How to Make ₹100 Crore Using Mutual Fund Investing
Achieving ₹100 crore might seem like a far-fetched dream, but it is entirely possible with the right mindset, strategy, and discipline. Raamdeo Agrawal, Chairman of Motilal Oswal Asset Management, outlines a few fundamental principles that can help you achieve this goal by leveraging the power of mutual fund investing.
Here’s how you can turn your financial dreams into reality:
1. Start Early and Stay Invested
Time is your most powerful ally when it comes to wealth creation. Starting your investment journey early, ideally in your 20s, gives your money ample time to grow exponentially.

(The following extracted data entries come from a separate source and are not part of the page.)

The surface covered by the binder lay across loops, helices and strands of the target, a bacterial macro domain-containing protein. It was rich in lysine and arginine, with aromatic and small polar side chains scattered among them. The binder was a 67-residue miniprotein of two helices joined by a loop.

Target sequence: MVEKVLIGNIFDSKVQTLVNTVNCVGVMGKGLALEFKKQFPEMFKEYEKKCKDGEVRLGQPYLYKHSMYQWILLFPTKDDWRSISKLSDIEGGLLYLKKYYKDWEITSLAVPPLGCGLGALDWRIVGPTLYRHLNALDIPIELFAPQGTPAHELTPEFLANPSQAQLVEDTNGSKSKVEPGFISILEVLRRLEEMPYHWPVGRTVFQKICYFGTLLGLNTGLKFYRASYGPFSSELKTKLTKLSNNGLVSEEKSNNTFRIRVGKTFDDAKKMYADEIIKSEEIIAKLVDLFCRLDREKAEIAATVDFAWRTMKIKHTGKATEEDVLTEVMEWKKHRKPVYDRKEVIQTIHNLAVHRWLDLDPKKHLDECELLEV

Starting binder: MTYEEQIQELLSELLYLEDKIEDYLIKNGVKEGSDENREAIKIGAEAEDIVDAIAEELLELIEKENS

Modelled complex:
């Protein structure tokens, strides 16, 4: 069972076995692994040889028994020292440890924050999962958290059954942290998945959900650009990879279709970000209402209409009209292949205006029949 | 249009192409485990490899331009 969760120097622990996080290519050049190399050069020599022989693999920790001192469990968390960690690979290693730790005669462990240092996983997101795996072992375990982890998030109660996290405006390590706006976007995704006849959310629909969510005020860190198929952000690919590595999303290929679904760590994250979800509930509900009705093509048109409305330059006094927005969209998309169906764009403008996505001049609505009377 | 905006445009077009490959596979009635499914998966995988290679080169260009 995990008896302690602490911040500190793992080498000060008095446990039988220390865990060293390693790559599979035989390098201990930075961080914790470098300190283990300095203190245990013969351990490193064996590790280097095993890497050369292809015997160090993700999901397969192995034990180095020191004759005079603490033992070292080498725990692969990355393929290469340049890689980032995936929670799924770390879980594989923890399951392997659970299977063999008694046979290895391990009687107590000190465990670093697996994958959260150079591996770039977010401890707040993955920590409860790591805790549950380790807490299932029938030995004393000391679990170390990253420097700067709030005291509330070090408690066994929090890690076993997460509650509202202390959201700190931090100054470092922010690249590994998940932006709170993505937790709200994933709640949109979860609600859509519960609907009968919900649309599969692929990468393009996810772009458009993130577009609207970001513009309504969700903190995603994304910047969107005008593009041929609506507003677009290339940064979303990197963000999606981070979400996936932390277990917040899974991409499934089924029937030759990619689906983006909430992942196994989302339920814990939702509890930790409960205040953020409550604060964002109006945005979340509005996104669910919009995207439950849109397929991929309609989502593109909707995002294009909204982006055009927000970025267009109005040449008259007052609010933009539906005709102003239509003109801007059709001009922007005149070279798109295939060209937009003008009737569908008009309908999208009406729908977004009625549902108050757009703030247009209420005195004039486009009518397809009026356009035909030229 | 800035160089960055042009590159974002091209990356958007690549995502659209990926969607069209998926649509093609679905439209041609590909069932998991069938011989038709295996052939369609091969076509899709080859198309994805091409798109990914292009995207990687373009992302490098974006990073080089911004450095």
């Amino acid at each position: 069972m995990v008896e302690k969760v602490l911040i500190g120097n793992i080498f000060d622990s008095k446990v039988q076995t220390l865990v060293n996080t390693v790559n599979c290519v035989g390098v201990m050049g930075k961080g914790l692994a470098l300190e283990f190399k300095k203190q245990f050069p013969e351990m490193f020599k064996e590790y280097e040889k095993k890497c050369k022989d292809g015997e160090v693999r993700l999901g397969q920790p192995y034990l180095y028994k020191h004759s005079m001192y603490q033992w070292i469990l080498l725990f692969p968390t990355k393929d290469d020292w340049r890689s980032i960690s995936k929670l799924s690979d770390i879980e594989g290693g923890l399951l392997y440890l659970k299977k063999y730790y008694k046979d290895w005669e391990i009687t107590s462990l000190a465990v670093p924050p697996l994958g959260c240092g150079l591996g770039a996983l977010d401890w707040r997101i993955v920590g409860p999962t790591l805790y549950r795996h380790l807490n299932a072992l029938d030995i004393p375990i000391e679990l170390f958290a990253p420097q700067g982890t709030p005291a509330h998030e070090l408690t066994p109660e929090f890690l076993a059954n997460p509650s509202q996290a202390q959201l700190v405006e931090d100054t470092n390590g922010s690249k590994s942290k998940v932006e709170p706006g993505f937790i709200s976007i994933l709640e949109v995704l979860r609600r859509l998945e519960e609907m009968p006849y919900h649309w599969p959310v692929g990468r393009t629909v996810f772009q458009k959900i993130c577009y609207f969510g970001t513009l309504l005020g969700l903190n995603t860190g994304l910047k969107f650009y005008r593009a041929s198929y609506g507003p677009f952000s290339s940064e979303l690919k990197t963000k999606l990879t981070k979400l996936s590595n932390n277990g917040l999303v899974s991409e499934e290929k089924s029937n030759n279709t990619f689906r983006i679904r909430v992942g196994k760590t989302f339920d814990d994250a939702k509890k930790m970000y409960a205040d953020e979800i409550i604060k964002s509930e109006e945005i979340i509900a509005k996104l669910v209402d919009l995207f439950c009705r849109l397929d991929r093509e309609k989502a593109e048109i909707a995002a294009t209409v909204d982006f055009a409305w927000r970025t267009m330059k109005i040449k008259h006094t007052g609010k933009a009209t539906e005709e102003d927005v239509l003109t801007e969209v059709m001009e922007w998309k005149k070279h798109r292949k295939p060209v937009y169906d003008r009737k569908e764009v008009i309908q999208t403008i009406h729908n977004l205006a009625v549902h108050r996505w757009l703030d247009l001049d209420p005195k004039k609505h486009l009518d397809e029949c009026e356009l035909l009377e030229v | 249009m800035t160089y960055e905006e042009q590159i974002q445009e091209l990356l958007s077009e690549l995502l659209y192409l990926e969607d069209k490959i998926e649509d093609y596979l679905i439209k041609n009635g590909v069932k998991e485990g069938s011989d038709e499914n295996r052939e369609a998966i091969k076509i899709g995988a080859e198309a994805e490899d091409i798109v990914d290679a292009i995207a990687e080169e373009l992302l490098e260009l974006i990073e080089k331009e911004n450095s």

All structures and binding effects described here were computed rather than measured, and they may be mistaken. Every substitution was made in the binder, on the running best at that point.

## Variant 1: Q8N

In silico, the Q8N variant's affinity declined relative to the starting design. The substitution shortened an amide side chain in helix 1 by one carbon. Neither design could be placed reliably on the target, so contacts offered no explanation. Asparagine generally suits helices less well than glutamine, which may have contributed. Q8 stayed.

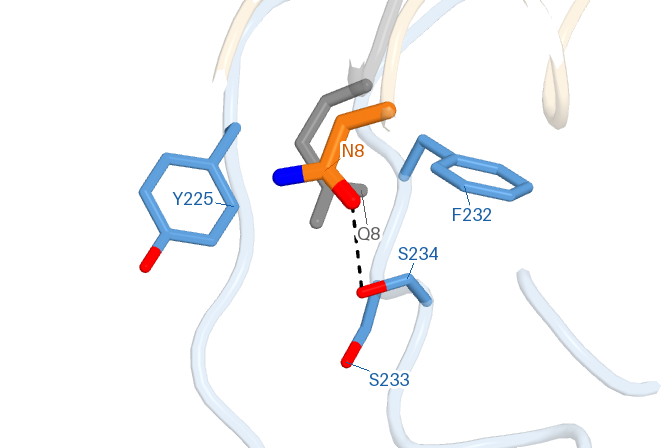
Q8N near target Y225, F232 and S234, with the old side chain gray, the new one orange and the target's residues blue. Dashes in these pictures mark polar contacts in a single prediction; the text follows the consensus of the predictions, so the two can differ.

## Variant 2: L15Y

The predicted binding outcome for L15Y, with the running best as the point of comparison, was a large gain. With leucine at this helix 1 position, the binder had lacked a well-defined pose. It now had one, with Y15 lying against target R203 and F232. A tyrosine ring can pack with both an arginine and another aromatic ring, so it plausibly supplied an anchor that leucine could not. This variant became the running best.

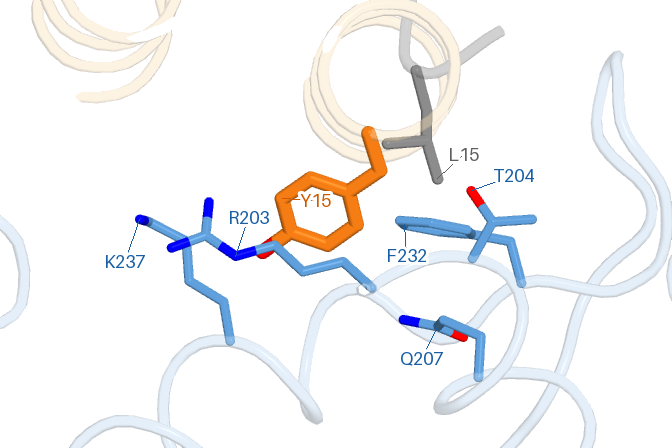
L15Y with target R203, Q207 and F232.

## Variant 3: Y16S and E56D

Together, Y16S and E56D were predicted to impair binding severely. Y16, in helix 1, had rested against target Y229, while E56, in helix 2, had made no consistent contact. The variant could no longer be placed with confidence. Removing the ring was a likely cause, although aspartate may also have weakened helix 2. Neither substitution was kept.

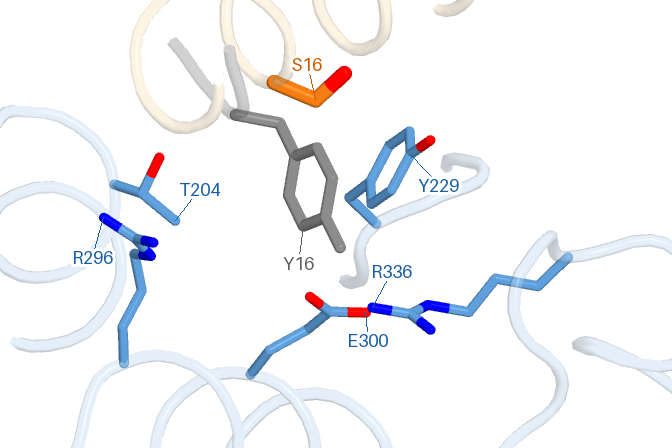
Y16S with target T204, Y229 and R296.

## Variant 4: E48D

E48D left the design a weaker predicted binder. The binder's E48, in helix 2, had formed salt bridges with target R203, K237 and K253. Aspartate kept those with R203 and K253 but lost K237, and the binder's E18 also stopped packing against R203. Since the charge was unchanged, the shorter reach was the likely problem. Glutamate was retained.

Mutual funds, especially equity-oriented ones, are designed for long-term wealth creation. Staying invested and resisting the temptation to exit during market fluctuations ensures that you benefit from compounding. Remember, the longer you stay invested, the higher your returns.
2. Harness the Power of Compounding
Compounding works wonders when you give it time. Even small, regular investments can grow into substantial wealth if left to compound over decades.
For instance, if you consistently earn a 20% annual return, ₹1 lakh can grow to ₹100 crore in 50 years. SIPs (Systematic Investment Plans) are an excellent way to harness compounding while maintaining financial discipline.
The key is patience — allow your money to work for you over the long term.
3. Invest in Quality and Growth-Oriented Funds
Generating consistent returns of 20% or more requires investing in mutual funds that prioritize quality. These funds focus on companies that exhibit:
•Sustainable growth models
•Clean and ethical management
•A strong competitive edge
Avoid chasing short-term trends or speculative stocks. Instead, choose mutual funds that focus on long-term value creation by investing in top-quality businesses.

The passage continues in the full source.